The NB_DIGITS stuff is still highly experimental and will most of the time either crash or return wrong results. Only the 1024 arithmetic (the default case) is, for now, working. But every feedbacks from experiments with NB_DIGITS are welcome.

Cyril

I searched on the web a little more and I found that the virtualbox can't handle cuda.
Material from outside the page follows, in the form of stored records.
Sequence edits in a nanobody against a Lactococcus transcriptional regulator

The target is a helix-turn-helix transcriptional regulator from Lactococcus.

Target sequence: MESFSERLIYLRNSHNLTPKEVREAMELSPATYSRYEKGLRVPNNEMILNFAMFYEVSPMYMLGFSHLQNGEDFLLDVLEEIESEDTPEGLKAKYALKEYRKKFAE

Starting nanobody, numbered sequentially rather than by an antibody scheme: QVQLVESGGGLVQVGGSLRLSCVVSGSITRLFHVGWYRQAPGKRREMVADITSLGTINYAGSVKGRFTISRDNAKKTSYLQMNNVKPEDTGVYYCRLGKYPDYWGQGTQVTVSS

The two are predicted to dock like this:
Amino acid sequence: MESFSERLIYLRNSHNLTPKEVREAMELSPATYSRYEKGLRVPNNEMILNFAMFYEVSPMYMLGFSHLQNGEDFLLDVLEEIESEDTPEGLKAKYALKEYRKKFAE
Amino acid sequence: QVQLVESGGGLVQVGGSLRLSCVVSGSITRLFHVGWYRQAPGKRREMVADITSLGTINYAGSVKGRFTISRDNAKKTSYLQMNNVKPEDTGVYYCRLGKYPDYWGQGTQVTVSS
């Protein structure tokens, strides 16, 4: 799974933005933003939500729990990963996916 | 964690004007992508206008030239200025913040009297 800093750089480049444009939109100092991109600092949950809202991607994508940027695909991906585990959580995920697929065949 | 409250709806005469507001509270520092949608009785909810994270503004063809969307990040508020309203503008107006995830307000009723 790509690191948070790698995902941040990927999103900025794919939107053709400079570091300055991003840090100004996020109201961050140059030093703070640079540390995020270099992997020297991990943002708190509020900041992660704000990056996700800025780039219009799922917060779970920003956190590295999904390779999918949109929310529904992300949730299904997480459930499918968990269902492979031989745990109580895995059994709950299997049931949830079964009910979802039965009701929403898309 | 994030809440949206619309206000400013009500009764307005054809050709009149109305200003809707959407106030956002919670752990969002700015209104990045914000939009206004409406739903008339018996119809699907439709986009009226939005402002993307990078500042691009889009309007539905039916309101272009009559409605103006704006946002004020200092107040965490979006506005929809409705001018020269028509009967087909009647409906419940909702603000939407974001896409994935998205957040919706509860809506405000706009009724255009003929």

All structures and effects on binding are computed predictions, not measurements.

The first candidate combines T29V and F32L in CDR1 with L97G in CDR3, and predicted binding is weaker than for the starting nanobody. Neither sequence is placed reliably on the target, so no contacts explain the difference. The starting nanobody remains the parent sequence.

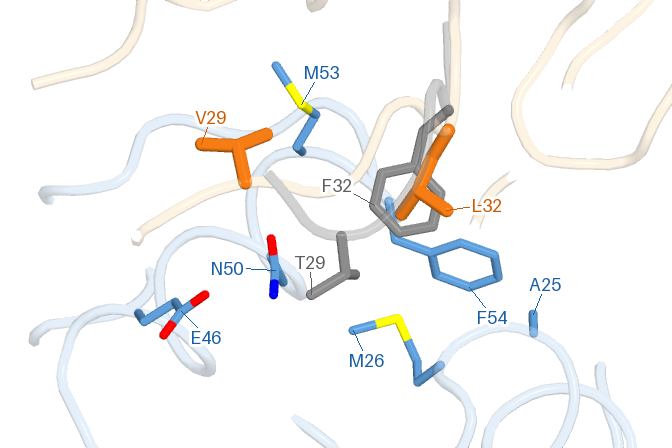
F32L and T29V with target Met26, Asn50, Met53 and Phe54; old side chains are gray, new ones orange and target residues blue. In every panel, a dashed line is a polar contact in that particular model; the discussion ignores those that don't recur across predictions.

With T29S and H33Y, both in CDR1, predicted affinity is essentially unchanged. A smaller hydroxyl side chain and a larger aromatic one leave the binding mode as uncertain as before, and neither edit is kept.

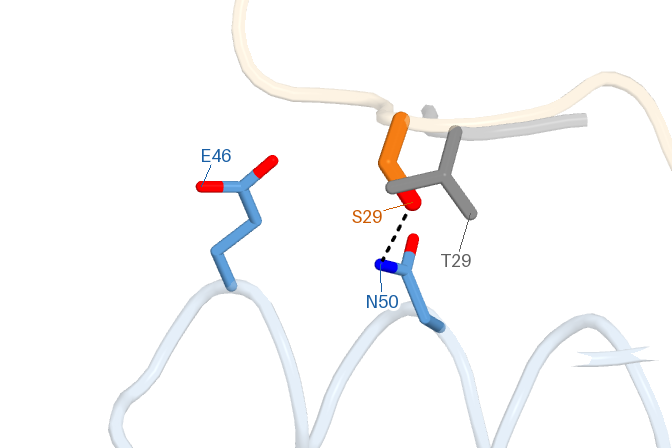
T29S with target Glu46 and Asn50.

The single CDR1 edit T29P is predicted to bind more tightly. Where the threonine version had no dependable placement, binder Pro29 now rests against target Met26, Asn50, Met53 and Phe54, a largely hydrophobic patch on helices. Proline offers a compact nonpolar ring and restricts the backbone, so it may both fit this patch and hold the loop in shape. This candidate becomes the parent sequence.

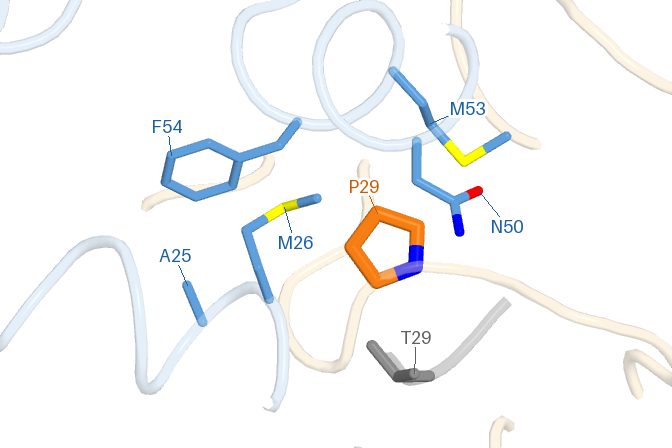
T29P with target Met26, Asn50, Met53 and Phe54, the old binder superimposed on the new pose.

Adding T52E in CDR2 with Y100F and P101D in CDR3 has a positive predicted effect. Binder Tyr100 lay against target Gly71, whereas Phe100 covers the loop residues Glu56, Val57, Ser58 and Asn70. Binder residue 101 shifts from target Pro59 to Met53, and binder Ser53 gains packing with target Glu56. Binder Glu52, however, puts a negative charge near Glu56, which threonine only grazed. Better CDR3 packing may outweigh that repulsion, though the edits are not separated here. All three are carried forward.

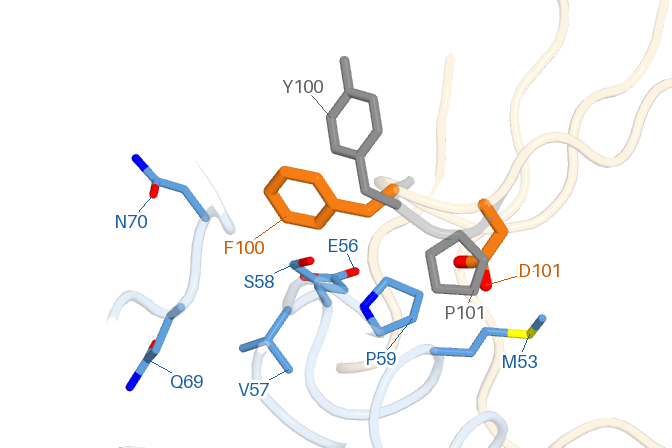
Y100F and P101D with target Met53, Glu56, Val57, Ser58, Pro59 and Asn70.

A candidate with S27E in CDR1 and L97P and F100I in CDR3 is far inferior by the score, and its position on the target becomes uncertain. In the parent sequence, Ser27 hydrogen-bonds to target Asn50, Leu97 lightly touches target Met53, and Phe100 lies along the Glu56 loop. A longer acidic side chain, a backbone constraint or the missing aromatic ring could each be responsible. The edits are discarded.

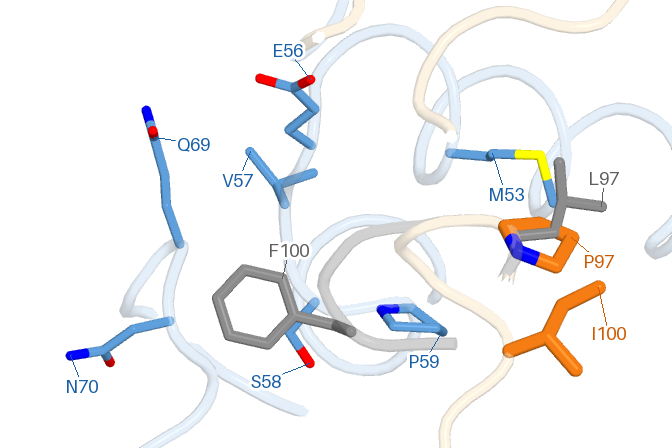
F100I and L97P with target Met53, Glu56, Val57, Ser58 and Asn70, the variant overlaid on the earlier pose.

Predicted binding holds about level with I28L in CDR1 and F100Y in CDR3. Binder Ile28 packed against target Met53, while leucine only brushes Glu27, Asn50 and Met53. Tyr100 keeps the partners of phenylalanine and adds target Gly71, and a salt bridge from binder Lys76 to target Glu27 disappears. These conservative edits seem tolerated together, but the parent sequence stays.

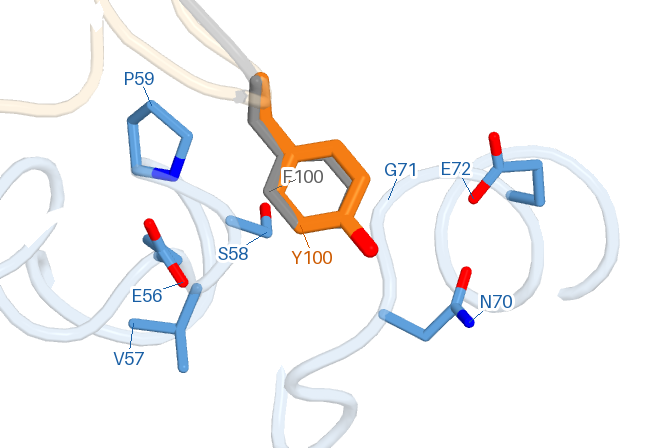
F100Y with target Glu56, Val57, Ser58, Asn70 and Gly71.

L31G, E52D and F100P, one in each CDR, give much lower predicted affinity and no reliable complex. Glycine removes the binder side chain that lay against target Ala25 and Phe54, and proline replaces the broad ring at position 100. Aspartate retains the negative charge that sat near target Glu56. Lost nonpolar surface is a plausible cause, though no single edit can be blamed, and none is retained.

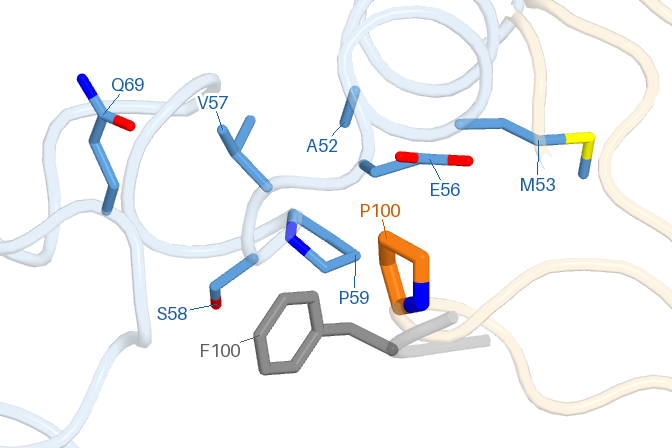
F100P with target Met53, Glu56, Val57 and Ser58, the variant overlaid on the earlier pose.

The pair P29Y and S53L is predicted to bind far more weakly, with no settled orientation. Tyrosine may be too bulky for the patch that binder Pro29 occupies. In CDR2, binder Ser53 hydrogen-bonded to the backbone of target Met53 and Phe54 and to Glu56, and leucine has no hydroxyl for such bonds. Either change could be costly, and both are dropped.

So I installed a proper ubuntu, and now it seem to work.
another problem I found is that a found factor can be repeated... multiple time

a short excerpt
running ./gpu_ecm -n 100 -vv 1000 < c50 >test.txt
[code]
#Compiled for a NVIDIA GPU with compute capability 2.0.
#Will use device 0 : GeForce GTX 560, compute capability 2.1, 7 MPs.
#s has 1438 bits
Precomputation of s took 0.000s
Input number is 35969183562720316973971642318240294003662279400539 (50 digits)
Using B1=1000, firstinvd=3505000919, with 96 curves
8+64*d=2290718356455159082183201030488769570180030093771
8+64*d=7718354218174420648608739771694329402521941399016
#Begin GPU computation...
Block: 32x32x1 Grid: 3x1x1

#Looking for factors for the curves with (d*2^32) mod N = 3505000919
xfin=29784982820960298529336575761344388540459270300965
zfin=34069908628801445601848672255228786699573682666789
********** Factor found in step 1: 78069
Found composite factor of 6 digits: 78069
Composite cofactor 460735805027864030203687024532660774490031631 has 45 digits
Factor found with (d*2^32) mod N = 3505000919
xunif=29784982820960298529336575761344388540459270300965
********** Factor found in step 1: 78069
Found composite factor of 6 digits: 78069
Composite cofactor 460735805027864030203687024532660774490031631 has 45 digits
Factor found with (d*2^32) mod N = 3505000920
********** Factor found in step 1: 3
Found probable prime factor of 1 digits: 3
Composite cofactor 11989727854240105657990547439413431334554093133513 has 50 digits
Factor found with (d*2^32) mod N = 3505000921
********** Factor found in step 1: 159
Found composite factor of 3 digits: 159
Composite cofactor 226221280268681238830010329045536440274605530821 has 48 digits

[snip]
[/snip]Factor found with (d*2^32) mod N = 3505001007
********** Factor found in step 1: 78069
Found composite factor of 6 digits: 78069
Composite cofactor 460735805027864030203687024532660774490031631 has 45 digits
Factor found with (d*2^32) mod N = 3505001008
********** Factor found in step 1: 78069
Found composite factor of 6 digits: 78069
Composite cofactor 460735805027864030203687024532660774490031631 has 45 digits
Factor found with (d*2^32) mod N = 3505001009
********** Factor found in step 1: 78069
Found composite factor of 6 digits: 78069
Composite cofactor 460735805027864030203687024532660774490031631 has 45 digits
Factor found with (d*2^32) mod N = 3505001010
********** Factor found in step 1: 78069
Found composite factor of 6 digits: 78069
Composite cofactor 460735805027864030203687024532660774490031631 has 45 digits
Factor found with (d*2^32) mod N = 3505001011
********** Factor found in step 1: 78069
Found composite factor of 6 digits: 78069
Composite cofactor 460735805027864030203687024532660774490031631 has 45 digits
Factor found with (d*2^32) mod N = 3505001012
********** Factor found in step 1: 1473
Found composite factor of 4 digits: 1473
Composite cofactor 24418997666476793600795412300231021047971676443 has 47 digits
Factor found with (d*2^32) mod N = 3505001013

#Looking for factors for the curves with (d*2^32) mod N = 3505001014
xfin=27705706019293510342398168717956449375083997353432
zfin=7141519035842313136767879128655301632201227912190
********** Factor found in step 1: 159
Found composite factor of 3 digits: 159
Composite cofactor 226221280268681238830010329045536440274605530821 has 48 digits
Factor found with (d*2^32) mod N = 3505001014
xunif=27705706019293510342398168717956449375083997353432
gpu_ecm took : 0.800s (0.000+0.800+0.000)
Throughput : 120.000
[/code]Another question : is sigma random?